Got that? How many tens of thousands of dollars of taxpayer funds did it take to discover this while not ever once google searching for “reasons climate models are wrong/skill-less/barking fairy failures?
Marvel at the Washington Times sentence construction — this study comes with cows?
The study comes with livestock, notably cows, already targeted by the environmental movement for their prodigious methane production, prompting calls for people to reduce their beef consumption in order to reduce greenhouse-gas emissions.
This news is popular with all vegetarian, childless, dogless, lizard owners:
His study, which found that dogs and cats have a significant impact on carbon emissions as a result of their meat-based diets, met with howls from pet owners and a lukewarm reception even from some environmentalists who also happen to love dogs.

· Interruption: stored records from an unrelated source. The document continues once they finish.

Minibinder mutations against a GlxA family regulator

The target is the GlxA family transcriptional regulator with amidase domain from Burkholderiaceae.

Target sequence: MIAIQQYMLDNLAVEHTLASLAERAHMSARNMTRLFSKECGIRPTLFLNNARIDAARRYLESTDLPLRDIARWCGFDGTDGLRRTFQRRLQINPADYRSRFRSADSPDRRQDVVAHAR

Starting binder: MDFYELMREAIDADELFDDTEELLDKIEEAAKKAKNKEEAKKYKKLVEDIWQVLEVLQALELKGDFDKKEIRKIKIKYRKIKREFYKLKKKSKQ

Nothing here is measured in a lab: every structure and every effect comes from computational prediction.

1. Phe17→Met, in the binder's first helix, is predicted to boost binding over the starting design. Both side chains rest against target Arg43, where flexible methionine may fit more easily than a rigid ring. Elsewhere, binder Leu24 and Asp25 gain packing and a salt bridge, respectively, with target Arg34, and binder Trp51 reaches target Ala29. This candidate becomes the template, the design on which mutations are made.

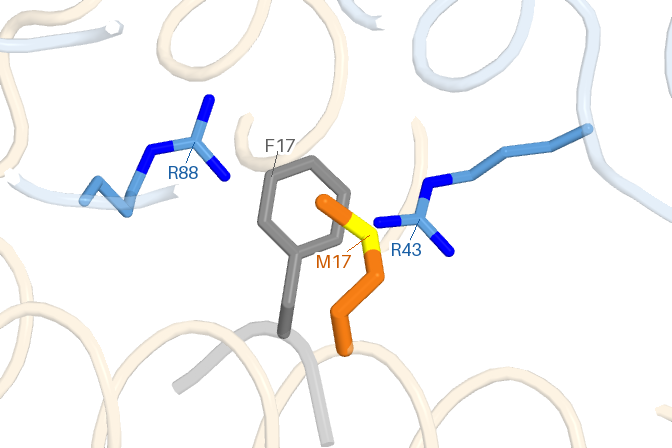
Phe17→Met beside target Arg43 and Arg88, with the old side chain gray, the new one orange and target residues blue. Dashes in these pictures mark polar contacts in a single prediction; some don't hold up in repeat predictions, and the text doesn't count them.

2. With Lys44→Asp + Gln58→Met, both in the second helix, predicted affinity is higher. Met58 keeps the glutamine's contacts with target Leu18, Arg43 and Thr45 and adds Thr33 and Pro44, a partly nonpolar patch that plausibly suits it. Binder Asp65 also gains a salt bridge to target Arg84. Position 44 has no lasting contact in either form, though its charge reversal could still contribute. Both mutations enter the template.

So did the study calculate how many degrees foregoing all dogs in the US would cool the planet by? It doesn’t seem to say…
In his paper published last week, UCLA professor Gregory S. Okin found that meat-eating dogs and cats create the equivalent of 64 million tons of carbon dioxide per year based on the energy consumption required to produce their food, or the same impact as driving 13.6 million cars.

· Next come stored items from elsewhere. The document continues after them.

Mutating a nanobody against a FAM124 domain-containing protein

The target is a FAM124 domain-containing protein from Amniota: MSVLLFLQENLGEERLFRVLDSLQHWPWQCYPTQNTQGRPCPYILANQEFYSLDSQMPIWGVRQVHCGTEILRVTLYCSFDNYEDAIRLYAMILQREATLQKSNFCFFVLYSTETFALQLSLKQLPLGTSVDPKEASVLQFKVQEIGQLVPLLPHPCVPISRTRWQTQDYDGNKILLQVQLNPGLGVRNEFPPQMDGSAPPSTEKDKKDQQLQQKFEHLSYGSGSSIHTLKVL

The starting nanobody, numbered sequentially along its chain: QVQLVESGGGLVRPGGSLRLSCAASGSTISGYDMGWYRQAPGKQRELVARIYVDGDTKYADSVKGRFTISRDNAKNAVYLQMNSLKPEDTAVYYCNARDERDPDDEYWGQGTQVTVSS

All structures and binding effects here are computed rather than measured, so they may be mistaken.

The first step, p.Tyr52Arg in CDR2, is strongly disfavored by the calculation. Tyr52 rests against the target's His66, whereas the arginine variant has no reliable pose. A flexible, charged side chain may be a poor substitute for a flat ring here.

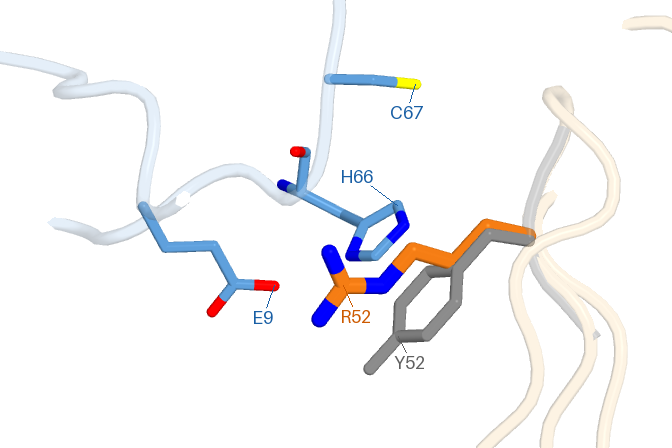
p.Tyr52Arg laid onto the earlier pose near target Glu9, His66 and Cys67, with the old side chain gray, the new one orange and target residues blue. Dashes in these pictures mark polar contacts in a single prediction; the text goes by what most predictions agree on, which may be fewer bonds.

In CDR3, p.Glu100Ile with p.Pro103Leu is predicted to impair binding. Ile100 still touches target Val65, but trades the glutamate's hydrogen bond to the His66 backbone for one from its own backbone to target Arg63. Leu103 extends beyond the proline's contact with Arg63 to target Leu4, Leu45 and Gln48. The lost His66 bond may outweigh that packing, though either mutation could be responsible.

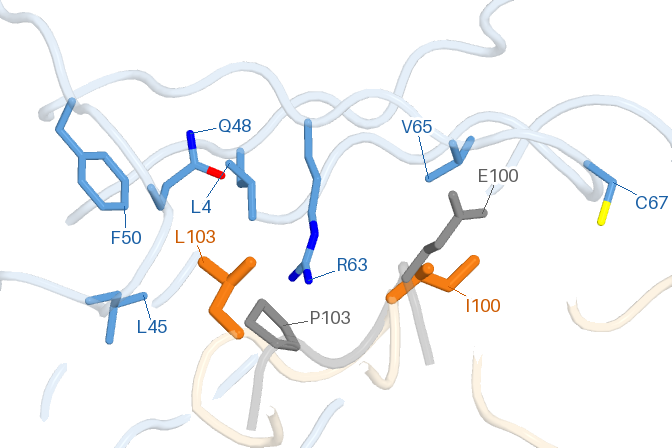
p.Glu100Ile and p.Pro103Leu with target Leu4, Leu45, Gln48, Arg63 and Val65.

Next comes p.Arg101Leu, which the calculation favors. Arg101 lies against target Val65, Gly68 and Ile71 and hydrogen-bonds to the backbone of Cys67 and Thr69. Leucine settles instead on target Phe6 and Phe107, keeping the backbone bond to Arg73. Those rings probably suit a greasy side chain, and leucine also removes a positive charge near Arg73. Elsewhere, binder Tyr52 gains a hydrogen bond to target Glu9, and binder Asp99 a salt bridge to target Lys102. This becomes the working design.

There is great care to package this message as the height of reasonableness as if the people suggesting the climate changing effects of dogs were all amicable flexibility and sense. Readers can find an option that suits their level of penance: everything from not having kids at all down to occasional sweet potato snacks for your 250-pound mastiff. (Remember it’s not the outcome that matters when it comes to the planet, it’s the intent…)
“I like dogs and cats, and I’m definitely not recommending that people get rid of their pets or put them on a vegetarian diet, which would be unhealthy,” Mr. Okin said in a statement. “But I do think we should consider all the impacts that pets have so we can have an honest conversation about them. Pets have many benefits but also a huge environmental impact.”

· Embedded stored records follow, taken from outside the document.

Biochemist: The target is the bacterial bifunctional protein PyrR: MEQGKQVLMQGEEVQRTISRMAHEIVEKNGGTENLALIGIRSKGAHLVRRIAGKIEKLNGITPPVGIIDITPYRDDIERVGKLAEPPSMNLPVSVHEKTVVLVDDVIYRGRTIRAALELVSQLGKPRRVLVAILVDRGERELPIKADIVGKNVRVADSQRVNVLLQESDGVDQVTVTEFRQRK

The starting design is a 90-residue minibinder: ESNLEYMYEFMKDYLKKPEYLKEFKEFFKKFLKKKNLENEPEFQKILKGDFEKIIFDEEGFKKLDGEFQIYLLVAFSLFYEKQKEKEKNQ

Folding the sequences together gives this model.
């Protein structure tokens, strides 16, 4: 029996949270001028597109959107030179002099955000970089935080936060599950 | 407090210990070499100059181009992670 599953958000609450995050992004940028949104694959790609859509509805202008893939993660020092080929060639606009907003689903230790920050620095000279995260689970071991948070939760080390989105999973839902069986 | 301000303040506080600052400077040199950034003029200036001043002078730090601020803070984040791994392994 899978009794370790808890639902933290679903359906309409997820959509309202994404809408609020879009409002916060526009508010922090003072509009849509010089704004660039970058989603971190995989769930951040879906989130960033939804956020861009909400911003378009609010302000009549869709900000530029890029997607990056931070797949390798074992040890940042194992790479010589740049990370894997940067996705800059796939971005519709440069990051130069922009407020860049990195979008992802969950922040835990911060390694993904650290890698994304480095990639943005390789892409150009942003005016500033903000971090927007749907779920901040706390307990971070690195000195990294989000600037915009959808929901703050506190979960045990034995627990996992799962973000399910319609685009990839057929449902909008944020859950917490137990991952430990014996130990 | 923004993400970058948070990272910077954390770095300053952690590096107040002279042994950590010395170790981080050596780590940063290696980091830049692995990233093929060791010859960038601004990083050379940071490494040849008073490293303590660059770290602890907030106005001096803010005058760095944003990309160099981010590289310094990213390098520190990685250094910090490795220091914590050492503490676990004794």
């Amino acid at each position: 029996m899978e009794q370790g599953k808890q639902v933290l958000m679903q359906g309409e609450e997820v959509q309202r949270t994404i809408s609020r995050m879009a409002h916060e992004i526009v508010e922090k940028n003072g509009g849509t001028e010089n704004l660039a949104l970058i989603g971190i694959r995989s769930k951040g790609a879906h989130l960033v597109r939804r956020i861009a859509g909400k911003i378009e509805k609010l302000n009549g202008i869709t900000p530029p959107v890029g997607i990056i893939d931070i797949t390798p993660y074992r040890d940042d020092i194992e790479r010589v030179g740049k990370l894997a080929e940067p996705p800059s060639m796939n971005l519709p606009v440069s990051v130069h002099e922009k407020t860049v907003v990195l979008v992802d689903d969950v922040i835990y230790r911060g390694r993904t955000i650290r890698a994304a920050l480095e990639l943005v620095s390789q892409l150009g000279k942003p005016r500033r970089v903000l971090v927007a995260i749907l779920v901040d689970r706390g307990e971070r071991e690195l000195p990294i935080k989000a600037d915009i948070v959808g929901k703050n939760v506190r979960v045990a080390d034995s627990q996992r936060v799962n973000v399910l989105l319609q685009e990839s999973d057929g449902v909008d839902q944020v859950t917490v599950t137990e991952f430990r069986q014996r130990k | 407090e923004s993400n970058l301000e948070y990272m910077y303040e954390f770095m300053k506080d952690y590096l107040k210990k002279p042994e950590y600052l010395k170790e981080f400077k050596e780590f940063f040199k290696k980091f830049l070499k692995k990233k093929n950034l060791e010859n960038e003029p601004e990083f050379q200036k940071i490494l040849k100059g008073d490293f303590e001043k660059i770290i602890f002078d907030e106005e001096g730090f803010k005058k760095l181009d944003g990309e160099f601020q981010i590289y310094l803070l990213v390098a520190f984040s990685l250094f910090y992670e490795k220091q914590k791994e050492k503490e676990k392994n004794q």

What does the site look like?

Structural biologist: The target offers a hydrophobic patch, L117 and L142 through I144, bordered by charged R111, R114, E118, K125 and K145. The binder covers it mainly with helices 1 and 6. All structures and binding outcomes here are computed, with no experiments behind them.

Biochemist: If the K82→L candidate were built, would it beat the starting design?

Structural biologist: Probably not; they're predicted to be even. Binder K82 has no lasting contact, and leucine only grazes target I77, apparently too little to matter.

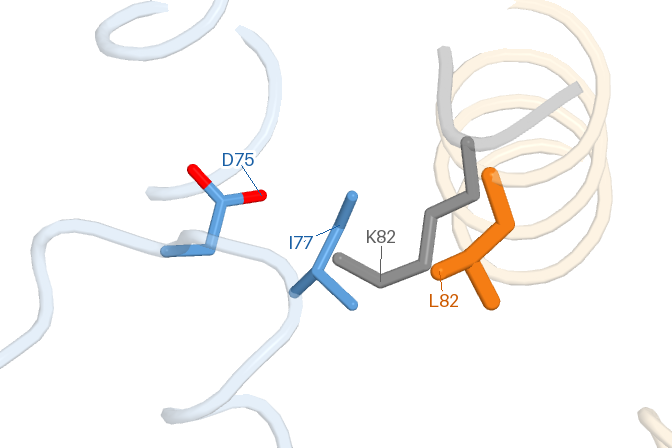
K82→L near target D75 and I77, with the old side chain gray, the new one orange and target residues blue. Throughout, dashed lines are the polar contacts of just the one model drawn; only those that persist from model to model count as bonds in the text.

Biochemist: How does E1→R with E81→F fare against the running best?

What they are really afraid of, is that the Chinese will get as many pets-per-capita as the US:
“Americans are the largest pet owners in the world, but the tradition of pet ownership in the U.S. has considerable costs,” Mr. Okin said in his Aug. 2 paper, published in PLOS One. “As pet ownership increases in some developing countries, especially China, and trends continue in pet food toward higher content and quality of meat, globally, pet ownership will compound the environmental impacts of human dietary choices.”
It’s only the Earth at stake, so don’t put yourself out too much:
What’s the answer? Mr. Okin suggested making the transition from dogs and cats to smaller animals including hamsters, reptiles, and birds, or herbivores such as horses.
For a moment I had an image of him studying dogs that are bigger than horses.